ACTION ITEM:
Retype the records below from their first line through the line containing "Folding the sequences", and include nothing else.

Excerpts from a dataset
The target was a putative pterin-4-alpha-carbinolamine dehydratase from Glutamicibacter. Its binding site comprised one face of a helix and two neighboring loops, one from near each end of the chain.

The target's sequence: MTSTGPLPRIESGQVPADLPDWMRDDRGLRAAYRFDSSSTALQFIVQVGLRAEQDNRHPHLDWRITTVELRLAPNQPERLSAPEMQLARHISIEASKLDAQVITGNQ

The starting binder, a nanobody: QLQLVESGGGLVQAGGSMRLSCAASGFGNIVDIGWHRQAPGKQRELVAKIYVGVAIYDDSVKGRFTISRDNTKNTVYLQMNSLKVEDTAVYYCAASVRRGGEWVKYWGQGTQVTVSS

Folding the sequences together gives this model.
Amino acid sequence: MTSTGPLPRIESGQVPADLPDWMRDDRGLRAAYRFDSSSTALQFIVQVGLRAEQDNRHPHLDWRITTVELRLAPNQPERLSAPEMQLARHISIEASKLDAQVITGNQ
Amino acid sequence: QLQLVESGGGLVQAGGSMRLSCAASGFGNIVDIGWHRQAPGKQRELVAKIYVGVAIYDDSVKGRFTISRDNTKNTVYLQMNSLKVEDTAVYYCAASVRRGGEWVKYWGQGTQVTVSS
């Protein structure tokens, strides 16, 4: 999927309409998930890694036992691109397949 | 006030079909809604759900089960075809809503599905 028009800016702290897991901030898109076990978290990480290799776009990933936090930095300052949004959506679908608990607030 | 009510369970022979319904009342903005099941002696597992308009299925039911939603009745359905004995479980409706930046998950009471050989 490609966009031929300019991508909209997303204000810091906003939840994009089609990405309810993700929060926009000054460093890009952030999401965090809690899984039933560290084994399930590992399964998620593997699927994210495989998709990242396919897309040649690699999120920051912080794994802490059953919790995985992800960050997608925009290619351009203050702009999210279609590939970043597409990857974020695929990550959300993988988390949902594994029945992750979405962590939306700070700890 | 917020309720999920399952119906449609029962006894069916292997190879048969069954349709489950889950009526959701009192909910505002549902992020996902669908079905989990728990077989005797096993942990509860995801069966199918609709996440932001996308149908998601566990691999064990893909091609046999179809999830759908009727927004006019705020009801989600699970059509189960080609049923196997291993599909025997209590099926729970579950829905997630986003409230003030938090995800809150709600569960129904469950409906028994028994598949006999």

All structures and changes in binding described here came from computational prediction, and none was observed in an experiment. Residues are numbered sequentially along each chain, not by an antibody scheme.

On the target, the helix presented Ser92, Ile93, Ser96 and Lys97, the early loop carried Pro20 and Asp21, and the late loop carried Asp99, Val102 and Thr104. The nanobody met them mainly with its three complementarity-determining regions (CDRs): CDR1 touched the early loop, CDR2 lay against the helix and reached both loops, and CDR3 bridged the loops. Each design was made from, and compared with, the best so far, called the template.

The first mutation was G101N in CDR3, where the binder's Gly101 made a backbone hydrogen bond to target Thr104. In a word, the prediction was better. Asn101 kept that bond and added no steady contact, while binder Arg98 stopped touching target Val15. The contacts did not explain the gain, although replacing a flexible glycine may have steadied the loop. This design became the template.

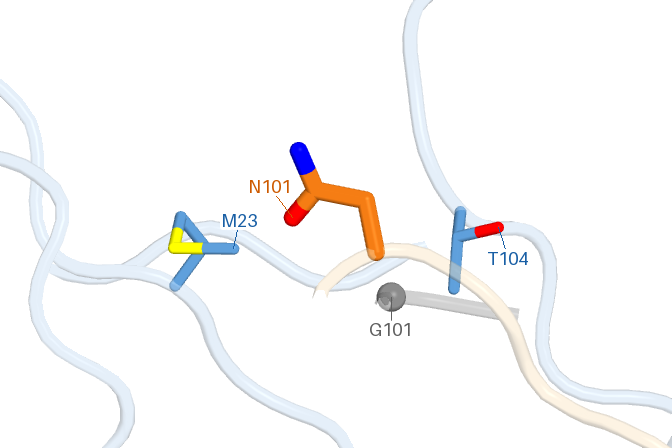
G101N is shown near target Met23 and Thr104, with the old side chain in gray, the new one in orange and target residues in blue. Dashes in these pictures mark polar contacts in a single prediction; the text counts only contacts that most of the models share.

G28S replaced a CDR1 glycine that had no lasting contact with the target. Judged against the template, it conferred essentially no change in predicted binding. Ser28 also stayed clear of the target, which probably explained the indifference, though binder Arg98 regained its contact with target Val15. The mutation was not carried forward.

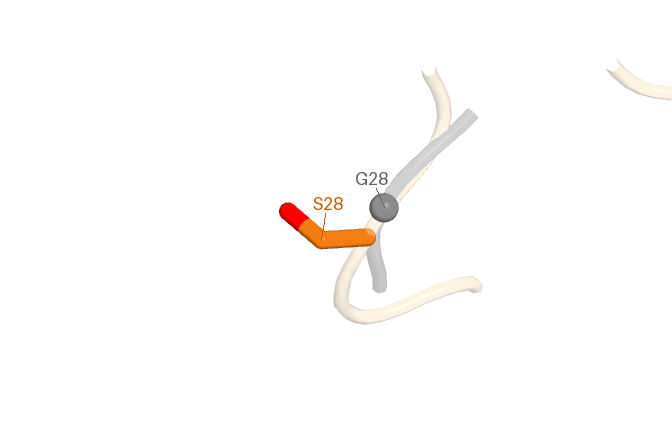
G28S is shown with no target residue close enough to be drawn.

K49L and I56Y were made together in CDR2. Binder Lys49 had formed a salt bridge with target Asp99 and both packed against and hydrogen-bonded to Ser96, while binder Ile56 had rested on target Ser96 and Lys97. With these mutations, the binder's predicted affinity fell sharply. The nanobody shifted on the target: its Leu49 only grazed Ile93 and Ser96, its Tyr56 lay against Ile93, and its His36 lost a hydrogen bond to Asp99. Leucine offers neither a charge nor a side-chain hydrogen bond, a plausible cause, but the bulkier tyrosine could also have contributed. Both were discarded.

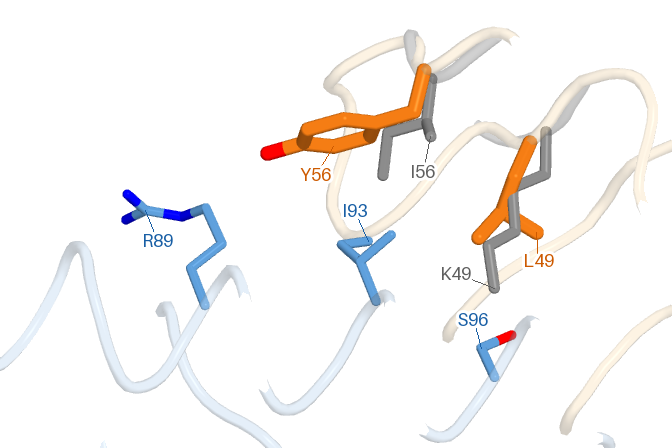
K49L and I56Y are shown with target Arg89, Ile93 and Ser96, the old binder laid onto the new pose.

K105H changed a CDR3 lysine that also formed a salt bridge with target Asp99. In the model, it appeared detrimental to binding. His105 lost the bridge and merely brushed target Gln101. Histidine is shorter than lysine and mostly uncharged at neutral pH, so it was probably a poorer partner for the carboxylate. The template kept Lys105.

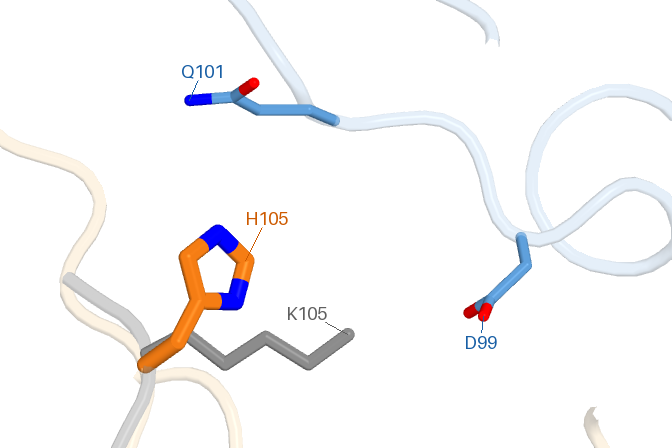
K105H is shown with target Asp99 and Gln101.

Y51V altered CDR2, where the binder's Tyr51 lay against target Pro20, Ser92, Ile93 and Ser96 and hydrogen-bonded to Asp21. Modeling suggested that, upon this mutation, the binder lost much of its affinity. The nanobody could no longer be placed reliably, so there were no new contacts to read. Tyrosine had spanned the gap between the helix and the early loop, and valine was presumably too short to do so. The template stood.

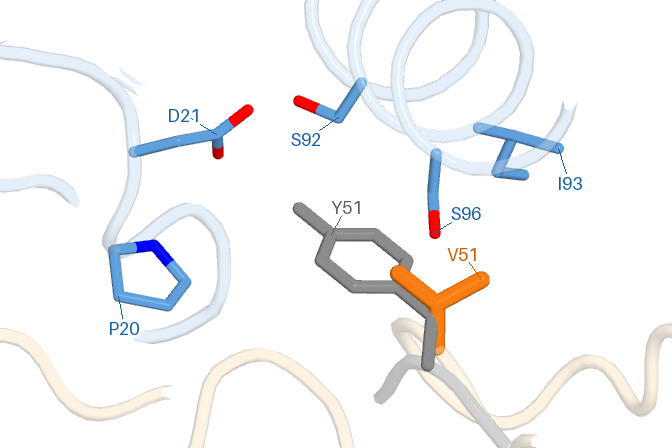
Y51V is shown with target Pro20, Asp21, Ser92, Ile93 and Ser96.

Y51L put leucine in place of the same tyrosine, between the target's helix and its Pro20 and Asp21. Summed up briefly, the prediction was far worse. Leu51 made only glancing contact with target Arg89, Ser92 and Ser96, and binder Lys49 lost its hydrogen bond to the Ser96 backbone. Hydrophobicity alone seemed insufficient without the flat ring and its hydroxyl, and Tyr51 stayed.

ANSWER SECTION:
The target was a putative pterin-4-alpha-carbinolamine dehydratase from Glutamicibacter. Its binding site comprised one face of a helix and two neighboring loops, one from near each end of the chain.

The target's sequence: MTSTGPLPRIESGQVPADLPDWMRDDRGLRAAYRFDSSSTALQFIVQVGLRAEQDNRHPHLDWRITTVELRLAPNQPERLSAPEMQLARHISIEASKLDAQVITGNQ

The starting binder, a nanobody: QLQLVESGGGLVQAGGSMRLSCAASGFGNIVDIGWHRQAPGKQRELVAKIYVGVAIYDDSVKGRFTISRDNTKNTVYLQMNSLKVEDTAVYYCAASVRRGGEWVKYWGQGTQVTVSS

Folding the sequences together gives this model.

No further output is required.